**ACTIVITY**: In the data below, one line contains "R34G against target Q35, P36, P37 and F38." and a later one contains "The S20A variant". Print both, with every line between them, exactly and alone.

**DATA SHOWN**:
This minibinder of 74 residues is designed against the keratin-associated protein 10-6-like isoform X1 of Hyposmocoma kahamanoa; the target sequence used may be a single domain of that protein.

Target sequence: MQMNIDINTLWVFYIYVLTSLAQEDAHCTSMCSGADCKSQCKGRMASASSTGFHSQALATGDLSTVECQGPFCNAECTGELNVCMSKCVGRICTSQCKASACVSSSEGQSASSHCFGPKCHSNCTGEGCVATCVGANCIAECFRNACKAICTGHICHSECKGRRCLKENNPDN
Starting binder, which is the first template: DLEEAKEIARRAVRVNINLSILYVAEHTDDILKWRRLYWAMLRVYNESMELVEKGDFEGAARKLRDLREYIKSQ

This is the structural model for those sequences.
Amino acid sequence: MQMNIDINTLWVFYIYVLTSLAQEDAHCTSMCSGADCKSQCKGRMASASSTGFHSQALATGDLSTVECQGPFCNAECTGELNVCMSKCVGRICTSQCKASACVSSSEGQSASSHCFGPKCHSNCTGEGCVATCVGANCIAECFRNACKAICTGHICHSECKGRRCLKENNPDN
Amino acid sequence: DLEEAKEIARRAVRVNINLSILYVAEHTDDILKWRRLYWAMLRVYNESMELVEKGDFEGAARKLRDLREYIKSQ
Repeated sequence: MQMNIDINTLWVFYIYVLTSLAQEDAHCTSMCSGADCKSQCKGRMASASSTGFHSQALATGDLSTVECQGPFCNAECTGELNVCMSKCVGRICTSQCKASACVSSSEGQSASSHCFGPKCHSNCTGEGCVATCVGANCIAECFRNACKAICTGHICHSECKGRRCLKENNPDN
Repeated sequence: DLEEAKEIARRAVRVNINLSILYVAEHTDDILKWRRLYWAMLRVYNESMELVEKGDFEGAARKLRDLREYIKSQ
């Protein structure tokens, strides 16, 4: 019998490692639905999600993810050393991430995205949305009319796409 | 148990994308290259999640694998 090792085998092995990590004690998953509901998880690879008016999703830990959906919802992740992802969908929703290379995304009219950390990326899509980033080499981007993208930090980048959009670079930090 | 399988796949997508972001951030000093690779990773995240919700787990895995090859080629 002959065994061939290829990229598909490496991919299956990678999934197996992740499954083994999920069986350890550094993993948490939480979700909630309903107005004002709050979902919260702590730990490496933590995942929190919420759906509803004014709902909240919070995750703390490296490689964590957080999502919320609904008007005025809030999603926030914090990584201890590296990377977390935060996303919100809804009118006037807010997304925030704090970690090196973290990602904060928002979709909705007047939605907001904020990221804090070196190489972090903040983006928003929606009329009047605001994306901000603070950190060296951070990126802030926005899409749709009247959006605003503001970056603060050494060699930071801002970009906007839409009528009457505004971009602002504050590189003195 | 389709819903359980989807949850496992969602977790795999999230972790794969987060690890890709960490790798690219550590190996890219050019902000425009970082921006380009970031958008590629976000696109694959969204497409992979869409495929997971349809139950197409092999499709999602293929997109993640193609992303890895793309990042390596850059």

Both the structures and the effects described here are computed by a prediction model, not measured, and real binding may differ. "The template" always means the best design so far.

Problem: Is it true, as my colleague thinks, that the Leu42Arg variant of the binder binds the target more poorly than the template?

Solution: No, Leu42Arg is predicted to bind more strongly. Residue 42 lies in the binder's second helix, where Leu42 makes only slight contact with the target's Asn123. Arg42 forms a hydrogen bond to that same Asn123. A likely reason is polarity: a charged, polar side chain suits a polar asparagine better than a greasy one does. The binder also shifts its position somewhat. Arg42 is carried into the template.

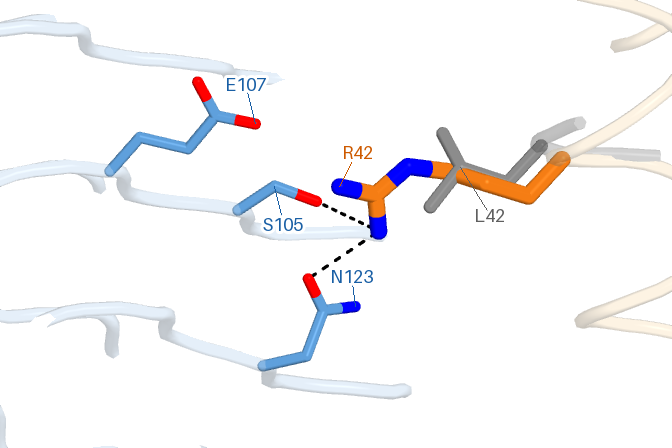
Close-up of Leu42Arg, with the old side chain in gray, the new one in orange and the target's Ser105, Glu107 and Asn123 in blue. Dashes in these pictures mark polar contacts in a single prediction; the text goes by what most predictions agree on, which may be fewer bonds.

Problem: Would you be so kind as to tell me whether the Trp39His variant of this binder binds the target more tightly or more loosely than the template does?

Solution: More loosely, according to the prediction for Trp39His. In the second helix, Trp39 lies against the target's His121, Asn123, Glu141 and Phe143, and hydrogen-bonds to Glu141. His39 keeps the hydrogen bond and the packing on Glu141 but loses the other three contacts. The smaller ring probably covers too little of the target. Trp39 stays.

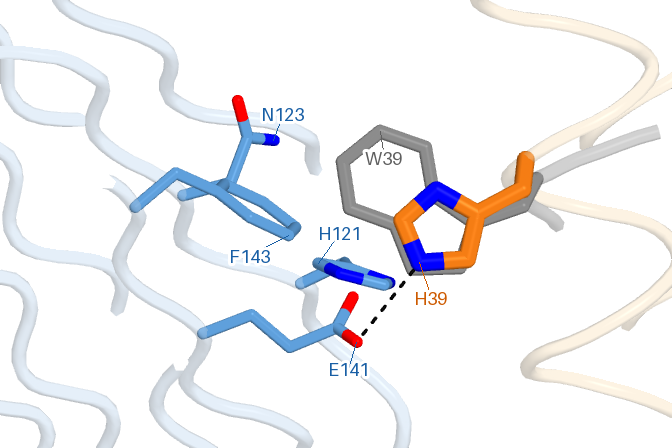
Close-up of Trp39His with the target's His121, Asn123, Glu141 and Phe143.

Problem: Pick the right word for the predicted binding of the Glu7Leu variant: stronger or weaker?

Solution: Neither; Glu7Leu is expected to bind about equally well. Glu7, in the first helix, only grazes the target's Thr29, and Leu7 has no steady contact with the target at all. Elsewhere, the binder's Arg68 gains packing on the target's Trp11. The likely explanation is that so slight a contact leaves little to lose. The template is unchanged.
---
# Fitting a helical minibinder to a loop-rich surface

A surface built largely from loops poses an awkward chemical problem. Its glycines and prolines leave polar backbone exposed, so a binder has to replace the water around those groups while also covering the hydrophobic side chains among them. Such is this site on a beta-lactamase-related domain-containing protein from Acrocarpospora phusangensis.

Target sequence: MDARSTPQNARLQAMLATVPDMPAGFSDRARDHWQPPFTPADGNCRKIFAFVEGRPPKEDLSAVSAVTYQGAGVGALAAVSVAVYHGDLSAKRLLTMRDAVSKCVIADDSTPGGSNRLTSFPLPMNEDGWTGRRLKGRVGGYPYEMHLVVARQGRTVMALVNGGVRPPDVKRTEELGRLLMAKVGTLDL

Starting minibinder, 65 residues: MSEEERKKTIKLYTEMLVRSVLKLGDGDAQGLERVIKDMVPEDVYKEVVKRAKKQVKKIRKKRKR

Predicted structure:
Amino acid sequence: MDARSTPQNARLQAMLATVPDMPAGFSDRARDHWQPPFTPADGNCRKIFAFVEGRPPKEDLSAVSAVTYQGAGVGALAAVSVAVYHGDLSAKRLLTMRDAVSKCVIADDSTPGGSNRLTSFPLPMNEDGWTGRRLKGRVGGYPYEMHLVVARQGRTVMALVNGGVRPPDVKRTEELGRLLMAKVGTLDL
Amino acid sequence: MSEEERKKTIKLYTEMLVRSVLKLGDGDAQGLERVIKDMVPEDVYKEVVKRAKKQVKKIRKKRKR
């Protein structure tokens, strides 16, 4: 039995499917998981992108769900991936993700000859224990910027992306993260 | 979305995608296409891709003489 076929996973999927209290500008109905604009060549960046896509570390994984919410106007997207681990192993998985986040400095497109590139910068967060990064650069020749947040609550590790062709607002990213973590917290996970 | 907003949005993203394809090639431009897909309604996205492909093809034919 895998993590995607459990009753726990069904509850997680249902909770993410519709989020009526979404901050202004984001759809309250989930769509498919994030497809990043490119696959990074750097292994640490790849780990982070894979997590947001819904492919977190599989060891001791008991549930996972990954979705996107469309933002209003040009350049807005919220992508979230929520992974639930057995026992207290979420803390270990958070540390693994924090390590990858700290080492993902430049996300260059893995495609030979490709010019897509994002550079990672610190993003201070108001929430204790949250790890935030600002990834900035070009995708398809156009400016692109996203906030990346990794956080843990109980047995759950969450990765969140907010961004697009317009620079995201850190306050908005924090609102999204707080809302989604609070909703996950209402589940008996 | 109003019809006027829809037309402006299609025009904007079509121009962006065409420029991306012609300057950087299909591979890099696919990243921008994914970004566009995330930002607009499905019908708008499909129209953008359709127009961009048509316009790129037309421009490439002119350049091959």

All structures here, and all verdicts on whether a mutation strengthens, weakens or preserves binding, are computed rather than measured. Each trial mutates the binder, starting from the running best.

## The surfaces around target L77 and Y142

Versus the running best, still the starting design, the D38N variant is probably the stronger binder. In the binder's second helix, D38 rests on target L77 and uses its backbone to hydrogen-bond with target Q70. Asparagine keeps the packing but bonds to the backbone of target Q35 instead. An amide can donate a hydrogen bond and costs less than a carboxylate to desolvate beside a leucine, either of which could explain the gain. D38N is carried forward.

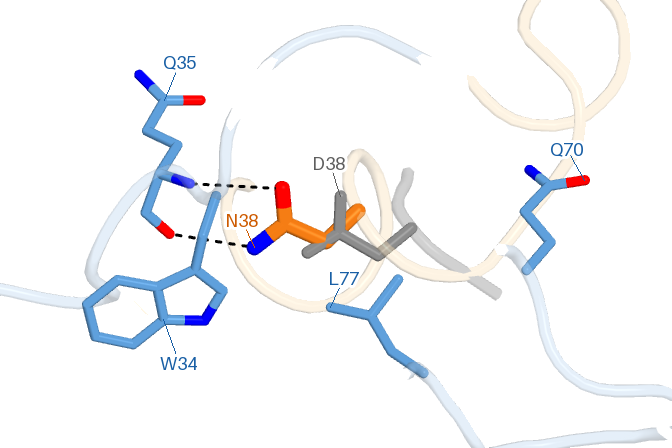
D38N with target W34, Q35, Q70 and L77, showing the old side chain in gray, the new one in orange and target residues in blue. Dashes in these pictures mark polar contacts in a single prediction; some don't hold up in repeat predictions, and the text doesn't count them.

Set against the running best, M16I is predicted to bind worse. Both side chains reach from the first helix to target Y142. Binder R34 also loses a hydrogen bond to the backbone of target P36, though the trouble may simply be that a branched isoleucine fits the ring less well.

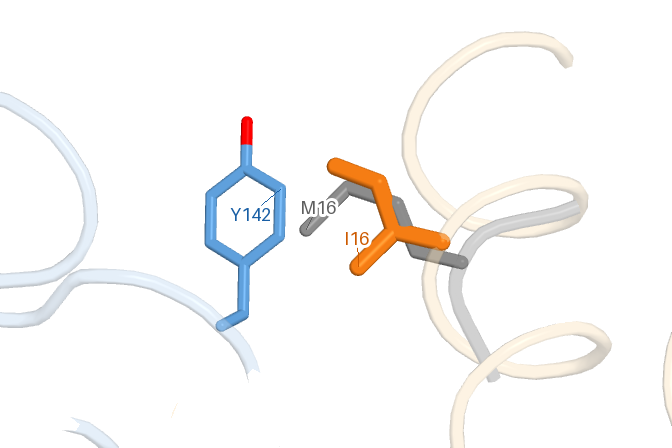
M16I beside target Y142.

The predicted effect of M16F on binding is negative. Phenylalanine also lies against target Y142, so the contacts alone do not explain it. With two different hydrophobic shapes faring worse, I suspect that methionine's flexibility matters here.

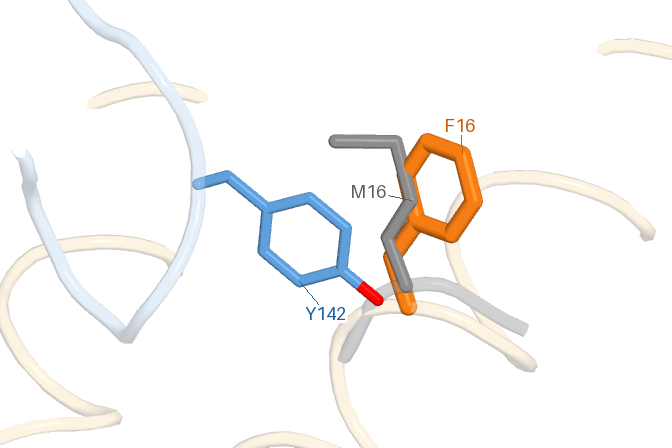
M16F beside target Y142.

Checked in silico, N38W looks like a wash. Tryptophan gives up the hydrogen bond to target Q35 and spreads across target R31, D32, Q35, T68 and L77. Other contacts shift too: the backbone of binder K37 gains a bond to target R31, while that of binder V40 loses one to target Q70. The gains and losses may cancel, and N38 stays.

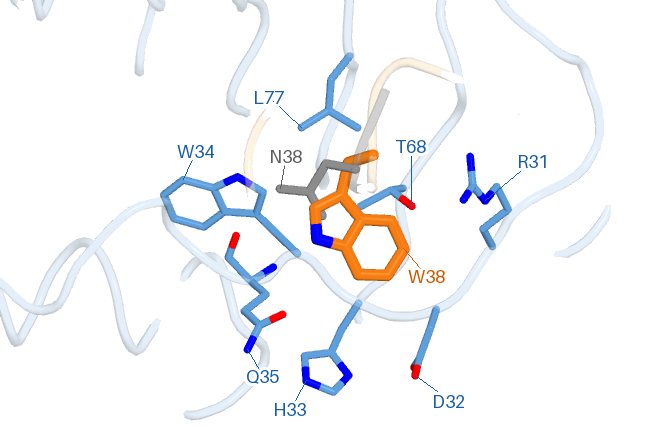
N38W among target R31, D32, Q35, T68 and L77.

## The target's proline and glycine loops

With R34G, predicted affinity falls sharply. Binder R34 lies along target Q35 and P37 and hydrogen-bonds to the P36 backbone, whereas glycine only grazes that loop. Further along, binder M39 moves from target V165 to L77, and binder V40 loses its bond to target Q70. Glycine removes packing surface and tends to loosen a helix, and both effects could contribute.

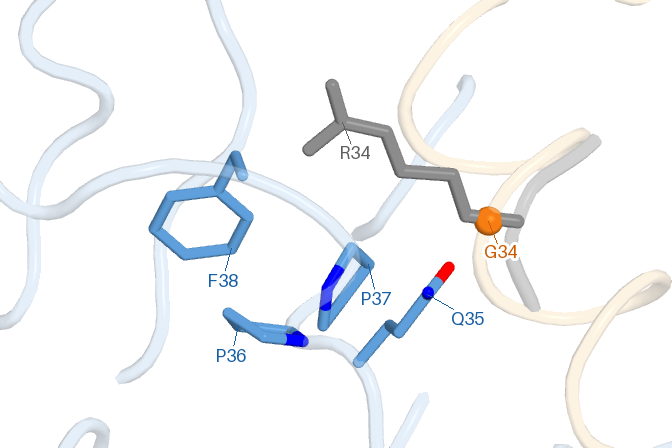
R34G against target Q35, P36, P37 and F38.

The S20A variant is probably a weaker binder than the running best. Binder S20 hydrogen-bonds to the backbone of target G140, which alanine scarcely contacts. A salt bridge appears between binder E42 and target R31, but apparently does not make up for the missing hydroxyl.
==
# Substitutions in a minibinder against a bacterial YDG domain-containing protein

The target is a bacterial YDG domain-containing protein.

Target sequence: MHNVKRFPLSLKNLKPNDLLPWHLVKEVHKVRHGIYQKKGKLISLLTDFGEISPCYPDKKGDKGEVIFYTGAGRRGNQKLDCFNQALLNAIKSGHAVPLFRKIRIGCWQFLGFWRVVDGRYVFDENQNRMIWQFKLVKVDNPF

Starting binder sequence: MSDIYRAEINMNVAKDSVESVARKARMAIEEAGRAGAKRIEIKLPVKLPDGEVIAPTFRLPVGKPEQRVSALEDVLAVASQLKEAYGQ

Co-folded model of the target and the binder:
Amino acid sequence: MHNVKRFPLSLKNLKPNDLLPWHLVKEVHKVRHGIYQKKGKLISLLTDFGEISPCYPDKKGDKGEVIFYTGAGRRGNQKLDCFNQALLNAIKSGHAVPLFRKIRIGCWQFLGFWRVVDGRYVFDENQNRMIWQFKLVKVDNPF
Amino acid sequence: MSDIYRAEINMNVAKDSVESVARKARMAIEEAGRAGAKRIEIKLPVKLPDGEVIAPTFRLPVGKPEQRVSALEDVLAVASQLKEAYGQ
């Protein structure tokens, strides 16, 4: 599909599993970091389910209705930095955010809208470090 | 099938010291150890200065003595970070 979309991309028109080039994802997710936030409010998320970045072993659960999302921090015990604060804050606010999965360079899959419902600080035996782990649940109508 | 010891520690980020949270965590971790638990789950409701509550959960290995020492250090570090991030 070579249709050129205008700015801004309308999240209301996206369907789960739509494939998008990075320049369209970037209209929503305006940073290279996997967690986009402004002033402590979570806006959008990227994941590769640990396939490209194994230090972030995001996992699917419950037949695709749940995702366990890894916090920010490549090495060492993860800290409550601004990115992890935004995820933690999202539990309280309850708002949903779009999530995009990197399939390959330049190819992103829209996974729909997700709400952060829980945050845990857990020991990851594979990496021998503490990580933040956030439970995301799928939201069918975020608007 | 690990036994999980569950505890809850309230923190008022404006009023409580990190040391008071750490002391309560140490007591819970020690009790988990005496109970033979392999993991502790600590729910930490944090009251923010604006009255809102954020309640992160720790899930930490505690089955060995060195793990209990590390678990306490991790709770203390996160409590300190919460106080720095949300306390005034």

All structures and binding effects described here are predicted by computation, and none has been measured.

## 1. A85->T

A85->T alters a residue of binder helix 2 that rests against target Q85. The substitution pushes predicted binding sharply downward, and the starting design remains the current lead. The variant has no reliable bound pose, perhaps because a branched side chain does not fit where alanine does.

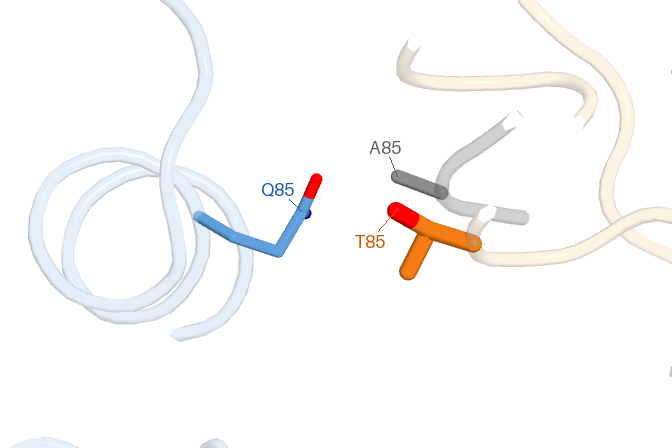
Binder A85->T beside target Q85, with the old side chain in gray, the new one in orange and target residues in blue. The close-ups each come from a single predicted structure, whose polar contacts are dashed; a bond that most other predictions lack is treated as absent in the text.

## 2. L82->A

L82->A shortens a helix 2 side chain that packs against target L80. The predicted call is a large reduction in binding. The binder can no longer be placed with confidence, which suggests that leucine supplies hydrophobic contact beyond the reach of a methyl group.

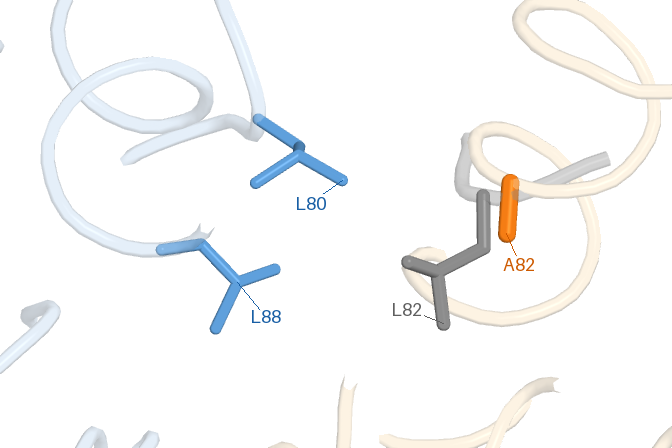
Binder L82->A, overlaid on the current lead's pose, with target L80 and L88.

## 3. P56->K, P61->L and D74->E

**ANSWER SECTION**:
R34G against target Q35, P36, P37 and F38.

The S20A variant is probably a weaker binder than the running best. Binder S20 hydrogen-bonds to the backbone of target G140, which alanine scarcely contacts. A salt bridge appears between binder E42 and target R31, but apparently does not make up for the missing hydroxyl.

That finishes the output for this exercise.